**EXERCISE:** Could you retype every line below exactly, omitting the images?

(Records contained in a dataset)
****************************************
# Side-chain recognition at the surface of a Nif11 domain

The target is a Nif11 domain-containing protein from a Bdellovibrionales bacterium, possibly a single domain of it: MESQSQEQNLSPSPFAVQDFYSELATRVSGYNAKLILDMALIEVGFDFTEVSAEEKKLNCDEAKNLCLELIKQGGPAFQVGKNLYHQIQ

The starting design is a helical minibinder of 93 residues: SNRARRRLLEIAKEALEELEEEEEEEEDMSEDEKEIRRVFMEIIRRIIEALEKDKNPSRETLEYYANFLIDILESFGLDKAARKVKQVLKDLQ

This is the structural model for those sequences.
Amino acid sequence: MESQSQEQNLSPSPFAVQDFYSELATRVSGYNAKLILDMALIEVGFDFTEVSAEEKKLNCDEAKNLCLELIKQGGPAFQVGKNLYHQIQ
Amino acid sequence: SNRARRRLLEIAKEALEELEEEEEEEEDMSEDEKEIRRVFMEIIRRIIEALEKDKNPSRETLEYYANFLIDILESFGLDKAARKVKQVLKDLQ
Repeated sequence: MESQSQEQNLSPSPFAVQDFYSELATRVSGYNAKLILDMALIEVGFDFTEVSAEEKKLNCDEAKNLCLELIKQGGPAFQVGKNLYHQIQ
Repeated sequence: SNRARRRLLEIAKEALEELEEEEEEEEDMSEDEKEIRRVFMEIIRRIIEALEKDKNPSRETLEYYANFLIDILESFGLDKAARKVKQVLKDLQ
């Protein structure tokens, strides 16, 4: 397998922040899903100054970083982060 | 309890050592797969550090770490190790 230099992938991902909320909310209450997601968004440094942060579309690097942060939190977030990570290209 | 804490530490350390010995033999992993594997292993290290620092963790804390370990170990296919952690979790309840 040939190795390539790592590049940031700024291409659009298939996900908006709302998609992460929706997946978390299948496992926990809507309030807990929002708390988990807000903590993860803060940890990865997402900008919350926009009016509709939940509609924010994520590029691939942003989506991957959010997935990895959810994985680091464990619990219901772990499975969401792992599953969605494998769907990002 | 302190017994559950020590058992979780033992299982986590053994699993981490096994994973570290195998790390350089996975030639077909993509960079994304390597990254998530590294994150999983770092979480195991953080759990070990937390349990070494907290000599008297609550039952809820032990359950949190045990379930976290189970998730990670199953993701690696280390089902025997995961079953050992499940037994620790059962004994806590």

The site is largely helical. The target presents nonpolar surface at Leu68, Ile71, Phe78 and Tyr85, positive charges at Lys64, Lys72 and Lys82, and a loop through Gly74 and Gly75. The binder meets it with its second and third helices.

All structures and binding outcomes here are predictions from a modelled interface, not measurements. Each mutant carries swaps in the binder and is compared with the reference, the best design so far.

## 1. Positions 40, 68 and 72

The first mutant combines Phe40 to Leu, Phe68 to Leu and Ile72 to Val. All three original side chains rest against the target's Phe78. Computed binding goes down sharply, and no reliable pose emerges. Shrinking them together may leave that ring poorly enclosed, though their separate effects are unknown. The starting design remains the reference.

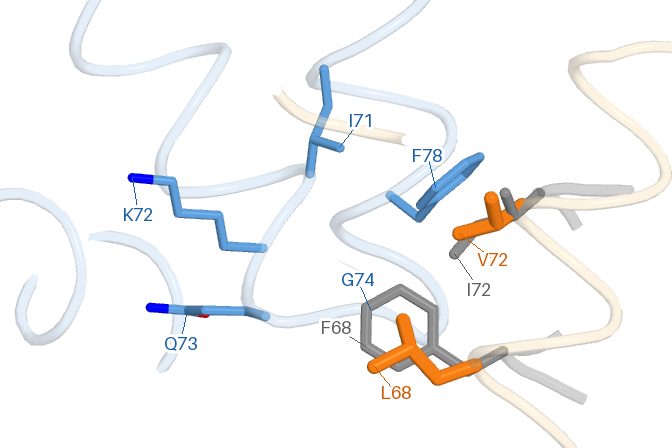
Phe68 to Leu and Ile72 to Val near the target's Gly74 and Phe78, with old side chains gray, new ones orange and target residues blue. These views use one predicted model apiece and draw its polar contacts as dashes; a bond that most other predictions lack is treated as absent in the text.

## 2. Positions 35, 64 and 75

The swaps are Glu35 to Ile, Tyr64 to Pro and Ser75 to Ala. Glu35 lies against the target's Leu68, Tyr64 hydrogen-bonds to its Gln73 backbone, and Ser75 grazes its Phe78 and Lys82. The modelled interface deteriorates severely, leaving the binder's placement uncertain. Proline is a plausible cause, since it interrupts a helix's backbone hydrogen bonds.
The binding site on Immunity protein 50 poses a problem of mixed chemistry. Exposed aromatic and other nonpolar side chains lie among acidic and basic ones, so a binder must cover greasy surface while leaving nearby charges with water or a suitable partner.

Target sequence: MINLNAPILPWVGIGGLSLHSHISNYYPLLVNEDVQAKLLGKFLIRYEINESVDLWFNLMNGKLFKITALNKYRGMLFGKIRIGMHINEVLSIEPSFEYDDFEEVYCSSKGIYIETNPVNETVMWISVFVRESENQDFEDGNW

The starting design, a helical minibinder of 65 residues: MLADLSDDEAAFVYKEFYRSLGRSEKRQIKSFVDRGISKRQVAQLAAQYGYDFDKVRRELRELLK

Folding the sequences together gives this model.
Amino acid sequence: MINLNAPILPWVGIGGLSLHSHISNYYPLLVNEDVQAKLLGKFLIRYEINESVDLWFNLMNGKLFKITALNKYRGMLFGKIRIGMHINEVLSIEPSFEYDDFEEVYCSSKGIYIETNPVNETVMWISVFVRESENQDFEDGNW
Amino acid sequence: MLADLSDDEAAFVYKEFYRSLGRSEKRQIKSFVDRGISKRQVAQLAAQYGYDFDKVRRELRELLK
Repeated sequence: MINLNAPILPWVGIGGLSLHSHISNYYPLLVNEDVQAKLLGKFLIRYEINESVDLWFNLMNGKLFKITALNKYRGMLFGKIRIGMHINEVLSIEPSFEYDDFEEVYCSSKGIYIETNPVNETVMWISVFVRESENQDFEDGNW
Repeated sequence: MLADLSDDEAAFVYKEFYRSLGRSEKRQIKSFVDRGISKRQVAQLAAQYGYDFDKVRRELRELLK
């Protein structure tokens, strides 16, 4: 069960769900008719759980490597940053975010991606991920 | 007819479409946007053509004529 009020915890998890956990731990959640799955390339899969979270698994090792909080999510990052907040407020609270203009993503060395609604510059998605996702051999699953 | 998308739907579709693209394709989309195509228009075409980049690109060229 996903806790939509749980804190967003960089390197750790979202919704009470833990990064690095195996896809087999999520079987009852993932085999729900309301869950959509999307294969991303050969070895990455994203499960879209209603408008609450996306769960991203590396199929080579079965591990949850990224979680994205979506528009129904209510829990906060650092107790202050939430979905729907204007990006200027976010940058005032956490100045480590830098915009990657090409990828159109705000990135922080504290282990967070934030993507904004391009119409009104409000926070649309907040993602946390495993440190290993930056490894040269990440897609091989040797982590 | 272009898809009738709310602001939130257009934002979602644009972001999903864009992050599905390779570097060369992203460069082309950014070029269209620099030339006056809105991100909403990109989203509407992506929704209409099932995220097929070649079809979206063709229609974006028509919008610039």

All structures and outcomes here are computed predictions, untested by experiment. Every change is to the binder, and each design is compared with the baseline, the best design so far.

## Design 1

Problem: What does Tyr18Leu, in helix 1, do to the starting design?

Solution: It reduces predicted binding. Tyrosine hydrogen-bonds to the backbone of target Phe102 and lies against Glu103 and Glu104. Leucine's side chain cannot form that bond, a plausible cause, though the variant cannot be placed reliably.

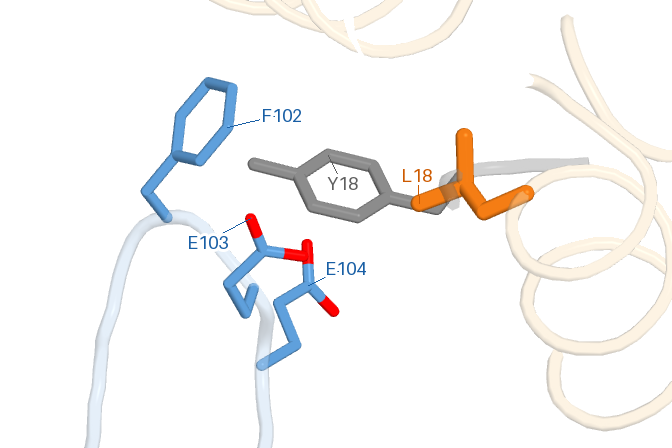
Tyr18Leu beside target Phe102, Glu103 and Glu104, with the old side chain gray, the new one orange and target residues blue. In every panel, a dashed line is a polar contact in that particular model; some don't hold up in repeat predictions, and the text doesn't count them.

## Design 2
****************************************
**TASK OUTPUT:**
# Side-chain recognition at the surface of a Nif11 domain

The target is a Nif11 domain-containing protein from a Bdellovibrionales bacterium, possibly a single domain of it: MESQSQEQNLSPSPFAVQDFYSELATRVSGYNAKLILDMALIEVGFDFTEVSAEEKKLNCDEAKNLCLELIKQGGPAFQVGKNLYHQIQ

The starting design is a helical minibinder of 93 residues: SNRARRRLLEIAKEALEELEEEEEEEEDMSEDEKEIRRVFMEIIRRIIEALEKDKNPSRETLEYYANFLIDILESFGLDKAARKVKQVLKDLQ

This is the structural model for those sequences.
Amino acid sequence: MESQSQEQNLSPSPFAVQDFYSELATRVSGYNAKLILDMALIEVGFDFTEVSAEEKKLNCDEAKNLCLELIKQGGPAFQVGKNLYHQIQ
Amino acid sequence: SNRARRRLLEIAKEALEELEEEEEEEEDMSEDEKEIRRVFMEIIRRIIEALEKDKNPSRETLEYYANFLIDILESFGLDKAARKVKQVLKDLQ
Repeated sequence: MESQSQEQNLSPSPFAVQDFYSELATRVSGYNAKLILDMALIEVGFDFTEVSAEEKKLNCDEAKNLCLELIKQGGPAFQVGKNLYHQIQ
Repeated sequence: SNRARRRLLEIAKEALEELEEEEEEEEDMSEDEKEIRRVFMEIIRRIIEALEKDKNPSRETLEYYANFLIDILESFGLDKAARKVKQVLKDLQ
């Protein structure tokens, strides 16, 4: 397998922040899903100054970083982060 | 309890050592797969550090770490190790 230099992938991902909320909310209450997601968004440094942060579309690097942060939190977030990570290209 | 804490530490350390010995033999992993594997292993290290620092963790804390370990170990296919952690979790309840 040939190795390539790592590049940031700024291409659009298939996900908006709302998609992460929706997946978390299948496992926990809507309030807990929002708390988990807000903590993860803060940890990865997402900008919350926009009016509709939940509609924010994520590029691939942003989506991957959010997935990895959810994985680091464990619990219901772990499975969401792992599953969605494998769907990002 | 302190017994559950020590058992979780033992299982986590053994699993981490096994994973570290195998790390350089996975030639077909993509960079994304390597990254998530590294994150999983770092979480195991953080759990070990937390349990070494907290000599008297609550039952809820032990359950949190045990379930976290189970998730990670199953993701690696280390089902025997995961079953050992499940037994620790059962004994806590």

The site is largely helical. The target presents nonpolar surface at Leu68, Ile71, Phe78 and Tyr85, positive charges at Lys64, Lys72 and Lys82, and a loop through Gly74 and Gly75. The binder meets it with its second and third helices.

All structures and binding outcomes here are predictions from a modelled interface, not measurements. Each mutant carries swaps in the binder and is compared with the reference, the best design so far.

## 1. Positions 40, 68 and 72

The first mutant combines Phe40 to Leu, Phe68 to Leu and Ile72 to Val. All three original side chains rest against the target's Phe78. Computed binding goes down sharply, and no reliable pose emerges. Shrinking them together may leave that ring poorly enclosed, though their separate effects are unknown. The starting design remains the reference.

Phe68 to Leu and Ile72 to Val near the target's Gly74 and Phe78, with old side chains gray, new ones orange and target residues blue. These views use one predicted model apiece and draw its polar contacts as dashes; a bond that most other predictions lack is treated as absent in the text.

## 2. Positions 35, 64 and 75

The swaps are Glu35 to Ile, Tyr64 to Pro and Ser75 to Ala. Glu35 lies against the target's Leu68, Tyr64 hydrogen-bonds to its Gln73 backbone, and Ser75 grazes its Phe78 and Lys82. The modelled interface deteriorates severely, leaving the binder's placement uncertain. Proline is a plausible cause, since it interrupts a helix's backbone hydrogen bonds.
The binding site on Immunity protein 50 poses a problem of mixed chemistry. Exposed aromatic and other nonpolar side chains lie among acidic and basic ones, so a binder must cover greasy surface while leaving nearby charges with water or a suitable partner.

Target sequence: MINLNAPILPWVGIGGLSLHSHISNYYPLLVNEDVQAKLLGKFLIRYEINESVDLWFNLMNGKLFKITALNKYRGMLFGKIRIGMHINEVLSIEPSFEYDDFEEVYCSSKGIYIETNPVNETVMWISVFVRESENQDFEDGNW

The starting design, a helical minibinder of 65 residues: MLADLSDDEAAFVYKEFYRSLGRSEKRQIKSFVDRGISKRQVAQLAAQYGYDFDKVRRELRELLK

Folding the sequences together gives this model.
Amino acid sequence: MINLNAPILPWVGIGGLSLHSHISNYYPLLVNEDVQAKLLGKFLIRYEINESVDLWFNLMNGKLFKITALNKYRGMLFGKIRIGMHINEVLSIEPSFEYDDFEEVYCSSKGIYIETNPVNETVMWISVFVRESENQDFEDGNW
Amino acid sequence: MLADLSDDEAAFVYKEFYRSLGRSEKRQIKSFVDRGISKRQVAQLAAQYGYDFDKVRRELRELLK
Repeated sequence: MINLNAPILPWVGIGGLSLHSHISNYYPLLVNEDVQAKLLGKFLIRYEINESVDLWFNLMNGKLFKITALNKYRGMLFGKIRIGMHINEVLSIEPSFEYDDFEEVYCSSKGIYIETNPVNETVMWISVFVRESENQDFEDGNW
Repeated sequence: MLADLSDDEAAFVYKEFYRSLGRSEKRQIKSFVDRGISKRQVAQLAAQYGYDFDKVRRELRELLK
């Protein structure tokens, strides 16, 4: 069960769900008719759980490597940053975010991606991920 | 007819479409946007053509004529 009020915890998890956990731990959640799955390339899969979270698994090792909080999510990052907040407020609270203009993503060395609604510059998605996702051999699953 | 998308739907579709693209394709989309195509228009075409980049690109060229 996903806790939509749980804190967003960089390197750790979202919704009470833990990064690095195996896809087999999520079987009852993932085999729900309301869950959509999307294969991303050969070895990455994203499960879209209603408008609450996306769960991203590396199929080579079965591990949850990224979680994205979506528009129904209510829990906060650092107790202050939430979905729907204007990006200027976010940058005032956490100045480590830098915009990657090409990828159109705000990135922080504290282990967070934030993507904004391009119409009104409000926070649309907040993602946390495993440190290993930056490894040269990440897609091989040797982590 | 272009898809009738709310602001939130257009934002979602644009972001999903864009992050599905390779570097060369992203460069082309950014070029269209620099030339006056809105991100909403990109989203509407992506929704209409099932995220097929070649079809979206063709229609974006028509919008610039």

All structures and outcomes here are computed predictions, untested by experiment. Every change is to the binder, and each design is compared with the baseline, the best design so far.

## Design 1

Problem: What does Tyr18Leu, in helix 1, do to the starting design?

Solution: It reduces predicted binding. Tyrosine hydrogen-bonds to the backbone of target Phe102 and lies against Glu103 and Glu104. Leucine's side chain cannot form that bond, a plausible cause, though the variant cannot be placed reliably.

Tyr18Leu beside target Phe102, Glu103 and Glu104, with the old side chain gray, the new one orange and target residues blue. In every panel, a dashed line is a polar contact in that particular model; some don't hold up in repeat predictions, and the text doesn't count them.

## Design 2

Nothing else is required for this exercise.